As of today, it’s been 170 days since the inauguration of President Biden.
And among the topics of interest to the venture community that the new administration and the Democrat-controlled Congress have begun to address are infrastructure, regulatory reform, taxes and antitrust proposals.
Get ready for more discussion on the topic of immigration.
Next week, the venture community should pay attention to a hearing by the House Judiciary Subcommittee on Immigration and Citizenship called “Oh Canada! How Outdated US Immigration Policies Push Top Talent to Other Countries.” You can learn more about the hearing by clicking here.
The National Venture Capital Association, among others, hope this hearing will create the momentum necessary to enact a Startup Visa.

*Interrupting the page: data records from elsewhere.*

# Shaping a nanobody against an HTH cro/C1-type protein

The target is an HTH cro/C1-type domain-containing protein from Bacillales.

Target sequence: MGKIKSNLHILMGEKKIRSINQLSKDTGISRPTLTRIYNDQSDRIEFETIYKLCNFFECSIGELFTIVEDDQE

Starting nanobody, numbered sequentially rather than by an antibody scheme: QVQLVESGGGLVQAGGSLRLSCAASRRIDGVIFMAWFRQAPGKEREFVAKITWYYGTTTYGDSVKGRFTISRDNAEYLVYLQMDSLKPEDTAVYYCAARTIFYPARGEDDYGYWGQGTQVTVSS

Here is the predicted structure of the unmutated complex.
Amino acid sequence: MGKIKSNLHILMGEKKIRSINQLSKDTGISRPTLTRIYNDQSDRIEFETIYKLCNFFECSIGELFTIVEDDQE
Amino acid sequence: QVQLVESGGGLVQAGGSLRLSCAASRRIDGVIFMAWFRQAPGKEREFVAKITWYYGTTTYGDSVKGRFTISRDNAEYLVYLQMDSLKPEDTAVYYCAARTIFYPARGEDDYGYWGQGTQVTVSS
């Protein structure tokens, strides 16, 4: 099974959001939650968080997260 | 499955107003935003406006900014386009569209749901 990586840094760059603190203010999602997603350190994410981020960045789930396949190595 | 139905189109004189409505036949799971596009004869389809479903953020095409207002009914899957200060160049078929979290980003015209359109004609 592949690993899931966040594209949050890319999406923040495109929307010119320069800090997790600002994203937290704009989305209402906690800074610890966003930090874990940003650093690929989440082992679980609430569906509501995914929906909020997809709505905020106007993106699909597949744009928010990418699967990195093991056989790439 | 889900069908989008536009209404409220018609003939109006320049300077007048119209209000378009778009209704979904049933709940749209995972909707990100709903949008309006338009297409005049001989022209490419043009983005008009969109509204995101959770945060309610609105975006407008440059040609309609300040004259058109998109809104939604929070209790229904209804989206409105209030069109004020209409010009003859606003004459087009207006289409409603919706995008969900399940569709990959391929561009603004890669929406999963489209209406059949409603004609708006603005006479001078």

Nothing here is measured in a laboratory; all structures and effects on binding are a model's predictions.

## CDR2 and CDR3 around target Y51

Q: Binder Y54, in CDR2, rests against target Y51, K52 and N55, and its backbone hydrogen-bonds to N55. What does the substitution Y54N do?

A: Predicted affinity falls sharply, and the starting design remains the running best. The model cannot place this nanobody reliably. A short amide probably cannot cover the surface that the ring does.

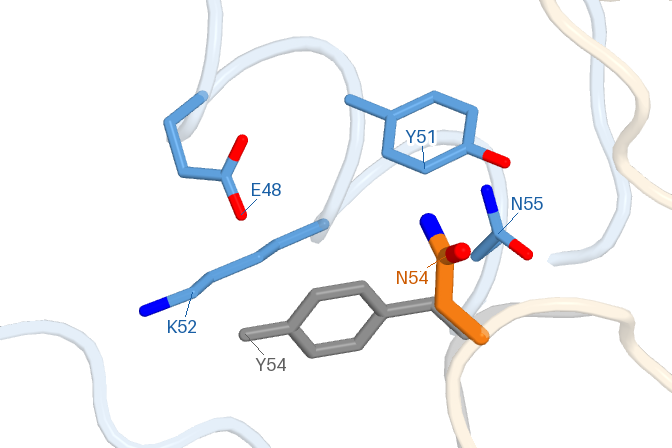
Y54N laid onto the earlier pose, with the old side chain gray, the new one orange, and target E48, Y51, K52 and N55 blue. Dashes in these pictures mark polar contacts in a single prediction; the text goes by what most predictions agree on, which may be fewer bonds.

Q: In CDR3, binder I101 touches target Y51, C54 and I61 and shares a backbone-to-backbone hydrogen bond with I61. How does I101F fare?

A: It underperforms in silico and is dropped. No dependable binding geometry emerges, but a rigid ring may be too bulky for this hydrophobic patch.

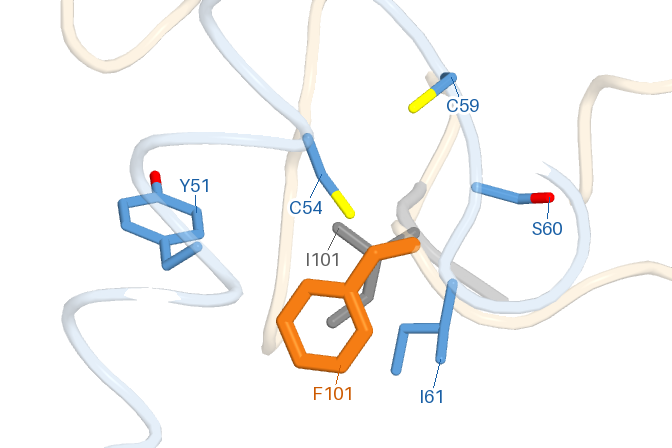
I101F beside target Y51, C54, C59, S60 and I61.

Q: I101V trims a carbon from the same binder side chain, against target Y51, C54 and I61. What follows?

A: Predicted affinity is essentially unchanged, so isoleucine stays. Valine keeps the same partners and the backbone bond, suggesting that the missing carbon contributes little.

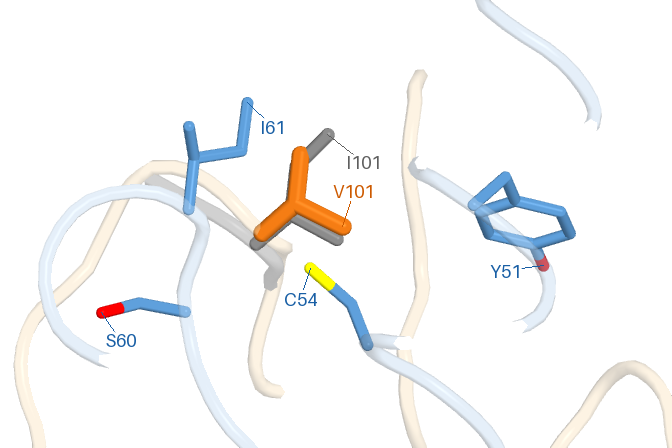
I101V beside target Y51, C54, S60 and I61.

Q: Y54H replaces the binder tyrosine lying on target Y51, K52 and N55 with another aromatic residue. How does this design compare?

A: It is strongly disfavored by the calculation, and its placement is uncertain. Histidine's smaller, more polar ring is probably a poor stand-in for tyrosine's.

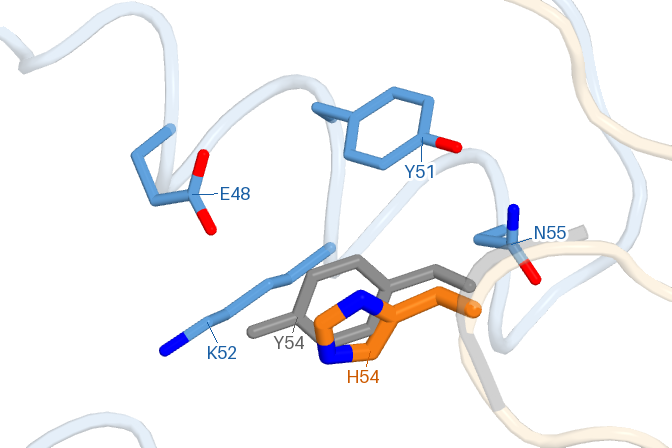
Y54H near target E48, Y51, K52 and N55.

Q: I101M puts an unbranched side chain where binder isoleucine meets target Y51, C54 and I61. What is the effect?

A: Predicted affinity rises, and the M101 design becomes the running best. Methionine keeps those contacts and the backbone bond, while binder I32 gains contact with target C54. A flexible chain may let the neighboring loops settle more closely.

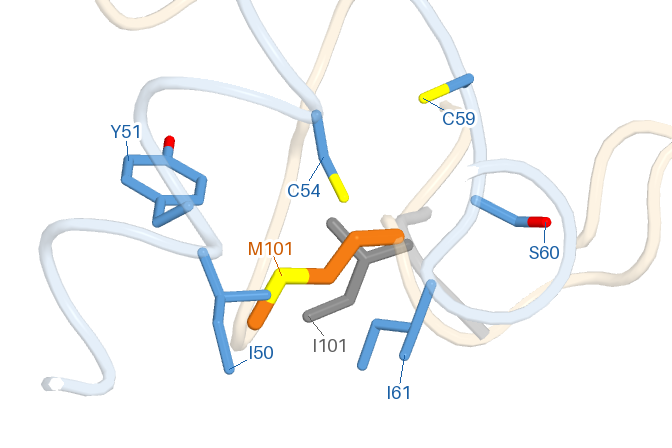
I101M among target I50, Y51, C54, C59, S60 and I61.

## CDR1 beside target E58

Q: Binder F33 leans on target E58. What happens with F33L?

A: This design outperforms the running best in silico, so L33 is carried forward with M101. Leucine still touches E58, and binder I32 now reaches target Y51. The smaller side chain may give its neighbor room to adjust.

It took a federal court order to implement the International Entrepreneur Rule in 2019 to allow foreign-born entrepreneurs to launch high-growth start-ups in the US. The rule, established under the Obama Administration, allows for immigrant entrepreneurs to remain in the US for two-and-a-half years, with a possible extension of another two-and-a-half years. The rule came under fire in the previous administration, and it took a lawsuit, with the NVCA as lead plaintiff, to implement it.

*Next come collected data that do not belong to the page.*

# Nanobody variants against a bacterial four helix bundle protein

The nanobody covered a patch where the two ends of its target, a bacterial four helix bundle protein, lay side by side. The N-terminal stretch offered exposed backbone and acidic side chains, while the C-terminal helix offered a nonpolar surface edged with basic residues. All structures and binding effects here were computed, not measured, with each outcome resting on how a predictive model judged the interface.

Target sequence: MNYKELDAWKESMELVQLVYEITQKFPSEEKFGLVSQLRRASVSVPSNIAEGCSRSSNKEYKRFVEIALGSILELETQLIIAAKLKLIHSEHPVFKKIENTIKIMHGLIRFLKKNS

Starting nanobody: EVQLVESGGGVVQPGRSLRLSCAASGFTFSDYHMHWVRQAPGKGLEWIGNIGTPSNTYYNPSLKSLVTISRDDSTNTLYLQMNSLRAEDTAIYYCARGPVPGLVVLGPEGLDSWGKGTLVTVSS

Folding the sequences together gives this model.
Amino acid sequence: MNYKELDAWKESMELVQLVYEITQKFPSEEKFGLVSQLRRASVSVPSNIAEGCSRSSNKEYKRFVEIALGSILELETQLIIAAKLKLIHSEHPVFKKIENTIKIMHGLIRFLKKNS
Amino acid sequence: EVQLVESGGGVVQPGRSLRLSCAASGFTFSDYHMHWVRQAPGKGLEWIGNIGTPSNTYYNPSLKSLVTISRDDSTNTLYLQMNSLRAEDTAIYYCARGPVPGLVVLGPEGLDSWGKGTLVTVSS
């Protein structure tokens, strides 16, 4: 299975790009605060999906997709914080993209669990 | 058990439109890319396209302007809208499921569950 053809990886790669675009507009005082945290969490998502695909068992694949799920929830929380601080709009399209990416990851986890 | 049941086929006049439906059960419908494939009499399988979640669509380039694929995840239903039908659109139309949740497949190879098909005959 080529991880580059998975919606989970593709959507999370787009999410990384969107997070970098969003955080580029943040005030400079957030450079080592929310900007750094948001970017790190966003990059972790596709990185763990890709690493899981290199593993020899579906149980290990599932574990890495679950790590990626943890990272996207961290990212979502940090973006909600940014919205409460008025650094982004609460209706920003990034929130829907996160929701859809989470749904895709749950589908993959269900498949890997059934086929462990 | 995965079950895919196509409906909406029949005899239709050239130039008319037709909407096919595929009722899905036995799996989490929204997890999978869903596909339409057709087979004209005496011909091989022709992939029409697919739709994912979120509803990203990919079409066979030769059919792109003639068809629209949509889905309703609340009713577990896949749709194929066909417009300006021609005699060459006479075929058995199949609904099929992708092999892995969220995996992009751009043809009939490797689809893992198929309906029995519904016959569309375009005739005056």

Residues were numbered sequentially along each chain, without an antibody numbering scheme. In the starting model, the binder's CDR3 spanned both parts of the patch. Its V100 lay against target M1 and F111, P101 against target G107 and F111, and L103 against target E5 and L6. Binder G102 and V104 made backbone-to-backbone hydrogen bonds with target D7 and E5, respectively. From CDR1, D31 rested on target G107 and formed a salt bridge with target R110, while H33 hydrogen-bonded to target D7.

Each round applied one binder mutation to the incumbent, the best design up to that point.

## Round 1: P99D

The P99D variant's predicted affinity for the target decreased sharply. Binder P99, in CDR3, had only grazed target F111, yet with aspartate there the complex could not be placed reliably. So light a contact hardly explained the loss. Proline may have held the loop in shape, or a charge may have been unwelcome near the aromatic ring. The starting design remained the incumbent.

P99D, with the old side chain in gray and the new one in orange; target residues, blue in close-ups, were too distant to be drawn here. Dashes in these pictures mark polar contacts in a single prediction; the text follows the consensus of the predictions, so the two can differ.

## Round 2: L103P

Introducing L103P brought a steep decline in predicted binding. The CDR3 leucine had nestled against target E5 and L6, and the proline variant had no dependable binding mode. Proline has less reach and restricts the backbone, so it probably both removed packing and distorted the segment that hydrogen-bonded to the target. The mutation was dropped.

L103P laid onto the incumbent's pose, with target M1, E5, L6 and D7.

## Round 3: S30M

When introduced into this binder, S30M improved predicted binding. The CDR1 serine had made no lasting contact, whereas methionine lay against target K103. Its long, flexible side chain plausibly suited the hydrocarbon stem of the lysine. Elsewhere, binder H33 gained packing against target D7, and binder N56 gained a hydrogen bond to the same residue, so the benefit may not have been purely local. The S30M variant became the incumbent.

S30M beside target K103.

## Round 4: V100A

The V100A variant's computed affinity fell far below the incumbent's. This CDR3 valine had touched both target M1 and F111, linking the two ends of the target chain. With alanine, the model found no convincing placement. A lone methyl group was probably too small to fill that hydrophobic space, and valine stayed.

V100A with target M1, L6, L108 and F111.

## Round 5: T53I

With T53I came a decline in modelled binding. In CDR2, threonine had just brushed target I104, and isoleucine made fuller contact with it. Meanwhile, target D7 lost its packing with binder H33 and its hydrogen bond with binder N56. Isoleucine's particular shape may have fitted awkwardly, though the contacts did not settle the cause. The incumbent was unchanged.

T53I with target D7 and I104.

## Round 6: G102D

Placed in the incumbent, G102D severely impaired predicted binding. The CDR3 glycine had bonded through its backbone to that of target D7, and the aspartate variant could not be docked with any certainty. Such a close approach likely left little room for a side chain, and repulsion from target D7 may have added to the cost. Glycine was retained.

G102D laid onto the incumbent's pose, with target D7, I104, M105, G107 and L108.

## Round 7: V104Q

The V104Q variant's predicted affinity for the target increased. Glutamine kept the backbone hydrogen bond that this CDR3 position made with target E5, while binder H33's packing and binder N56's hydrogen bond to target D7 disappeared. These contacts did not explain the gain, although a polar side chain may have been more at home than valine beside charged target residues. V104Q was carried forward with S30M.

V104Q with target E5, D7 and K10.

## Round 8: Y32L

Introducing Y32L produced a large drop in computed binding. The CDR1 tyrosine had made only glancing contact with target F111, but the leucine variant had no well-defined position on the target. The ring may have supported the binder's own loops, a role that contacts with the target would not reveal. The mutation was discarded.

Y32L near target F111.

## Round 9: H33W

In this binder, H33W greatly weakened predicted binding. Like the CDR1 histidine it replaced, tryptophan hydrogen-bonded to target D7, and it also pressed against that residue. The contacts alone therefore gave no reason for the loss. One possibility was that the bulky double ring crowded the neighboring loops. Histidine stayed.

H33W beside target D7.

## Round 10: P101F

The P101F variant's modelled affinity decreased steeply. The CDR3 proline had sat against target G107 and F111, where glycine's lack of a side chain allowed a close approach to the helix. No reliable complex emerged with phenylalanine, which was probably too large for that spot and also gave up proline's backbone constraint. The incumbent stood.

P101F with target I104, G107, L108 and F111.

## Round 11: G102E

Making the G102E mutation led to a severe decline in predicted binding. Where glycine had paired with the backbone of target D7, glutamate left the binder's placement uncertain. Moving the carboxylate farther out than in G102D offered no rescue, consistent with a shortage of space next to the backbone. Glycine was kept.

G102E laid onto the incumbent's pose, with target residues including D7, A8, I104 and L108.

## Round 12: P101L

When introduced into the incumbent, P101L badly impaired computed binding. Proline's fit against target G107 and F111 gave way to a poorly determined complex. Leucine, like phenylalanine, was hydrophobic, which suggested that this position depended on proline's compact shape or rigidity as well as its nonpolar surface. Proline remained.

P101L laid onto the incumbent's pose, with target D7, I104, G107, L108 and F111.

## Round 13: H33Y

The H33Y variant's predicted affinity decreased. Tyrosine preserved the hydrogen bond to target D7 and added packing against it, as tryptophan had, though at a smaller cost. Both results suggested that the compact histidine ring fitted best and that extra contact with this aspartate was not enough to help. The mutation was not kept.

Still, despite the contributions of foreign-born entrepreneurs in the US, the country lacks a start-up visa that facilitates new company formation by immigrants. The NVCA has urged the incoming administration to consider other immigration proposals that will allow more immigrants to help launch start-ups in the US, such as STEM visas.

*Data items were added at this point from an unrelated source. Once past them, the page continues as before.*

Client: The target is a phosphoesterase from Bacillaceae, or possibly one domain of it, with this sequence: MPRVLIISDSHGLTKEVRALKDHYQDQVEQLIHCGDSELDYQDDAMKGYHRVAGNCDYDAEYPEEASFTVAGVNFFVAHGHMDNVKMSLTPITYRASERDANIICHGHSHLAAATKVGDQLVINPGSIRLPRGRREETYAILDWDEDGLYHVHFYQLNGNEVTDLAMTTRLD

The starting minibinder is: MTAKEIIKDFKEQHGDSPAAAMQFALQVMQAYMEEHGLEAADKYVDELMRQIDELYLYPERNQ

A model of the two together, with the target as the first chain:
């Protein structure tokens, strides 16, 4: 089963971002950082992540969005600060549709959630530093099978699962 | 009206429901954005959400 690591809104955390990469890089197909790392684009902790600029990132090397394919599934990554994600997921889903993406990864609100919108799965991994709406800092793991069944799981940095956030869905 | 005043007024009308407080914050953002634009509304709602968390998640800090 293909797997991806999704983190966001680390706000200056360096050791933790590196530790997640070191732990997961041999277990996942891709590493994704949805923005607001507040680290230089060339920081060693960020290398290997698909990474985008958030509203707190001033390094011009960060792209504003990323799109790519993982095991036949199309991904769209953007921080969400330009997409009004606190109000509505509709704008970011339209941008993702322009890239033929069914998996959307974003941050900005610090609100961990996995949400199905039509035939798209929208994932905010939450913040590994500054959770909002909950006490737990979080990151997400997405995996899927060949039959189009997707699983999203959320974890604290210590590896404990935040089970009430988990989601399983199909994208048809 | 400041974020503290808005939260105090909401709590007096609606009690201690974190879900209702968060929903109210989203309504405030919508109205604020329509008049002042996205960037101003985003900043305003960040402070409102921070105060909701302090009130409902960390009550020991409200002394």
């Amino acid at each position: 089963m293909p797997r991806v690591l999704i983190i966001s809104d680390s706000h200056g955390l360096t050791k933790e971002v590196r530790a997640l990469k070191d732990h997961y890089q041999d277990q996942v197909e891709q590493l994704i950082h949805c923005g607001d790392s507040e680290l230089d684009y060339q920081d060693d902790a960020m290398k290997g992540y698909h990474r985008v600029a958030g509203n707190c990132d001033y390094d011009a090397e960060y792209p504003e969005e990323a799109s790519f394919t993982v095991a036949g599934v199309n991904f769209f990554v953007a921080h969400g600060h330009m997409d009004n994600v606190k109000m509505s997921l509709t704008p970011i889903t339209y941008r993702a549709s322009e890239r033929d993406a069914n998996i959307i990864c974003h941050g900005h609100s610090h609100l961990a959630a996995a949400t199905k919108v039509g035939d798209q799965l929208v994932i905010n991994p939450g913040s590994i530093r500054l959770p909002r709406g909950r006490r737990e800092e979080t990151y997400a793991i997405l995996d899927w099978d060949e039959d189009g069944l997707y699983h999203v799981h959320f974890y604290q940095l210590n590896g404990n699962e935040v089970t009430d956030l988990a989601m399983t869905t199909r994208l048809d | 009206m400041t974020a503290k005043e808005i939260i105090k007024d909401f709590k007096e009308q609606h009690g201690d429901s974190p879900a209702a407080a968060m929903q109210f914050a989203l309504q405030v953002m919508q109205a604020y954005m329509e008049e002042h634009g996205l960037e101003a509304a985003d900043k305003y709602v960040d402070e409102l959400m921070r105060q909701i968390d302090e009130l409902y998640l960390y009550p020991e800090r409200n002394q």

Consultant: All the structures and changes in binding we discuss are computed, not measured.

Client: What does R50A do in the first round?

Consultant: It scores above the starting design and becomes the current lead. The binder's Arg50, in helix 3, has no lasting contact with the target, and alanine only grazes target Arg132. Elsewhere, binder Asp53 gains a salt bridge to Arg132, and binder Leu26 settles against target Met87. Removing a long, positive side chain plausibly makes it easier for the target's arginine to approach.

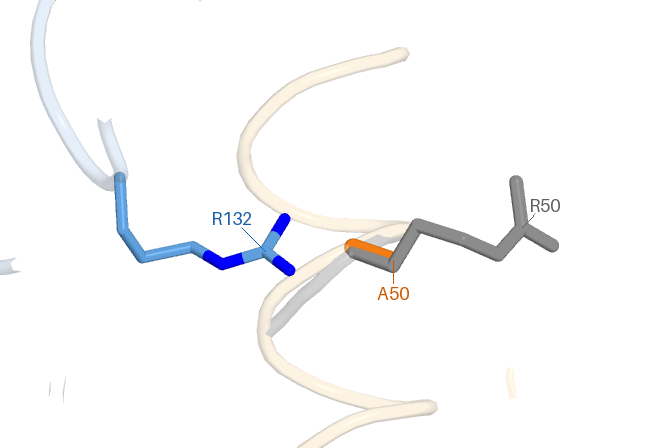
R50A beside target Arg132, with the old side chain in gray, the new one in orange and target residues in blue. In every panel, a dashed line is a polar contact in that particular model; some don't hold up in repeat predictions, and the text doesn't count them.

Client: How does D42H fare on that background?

Numerous immigrant-founded companies, many of which are household names now, have grown to become successful companies, such as Moderna and Zoom. As the NVCA says, the contributions of foreign-born entrepreneurs are despite US immigration law, not because of it.
An NVCA report found that one-third of US-based, venture-backed companies that went IPO between 2006 and 2012 had at least one immigrant founder.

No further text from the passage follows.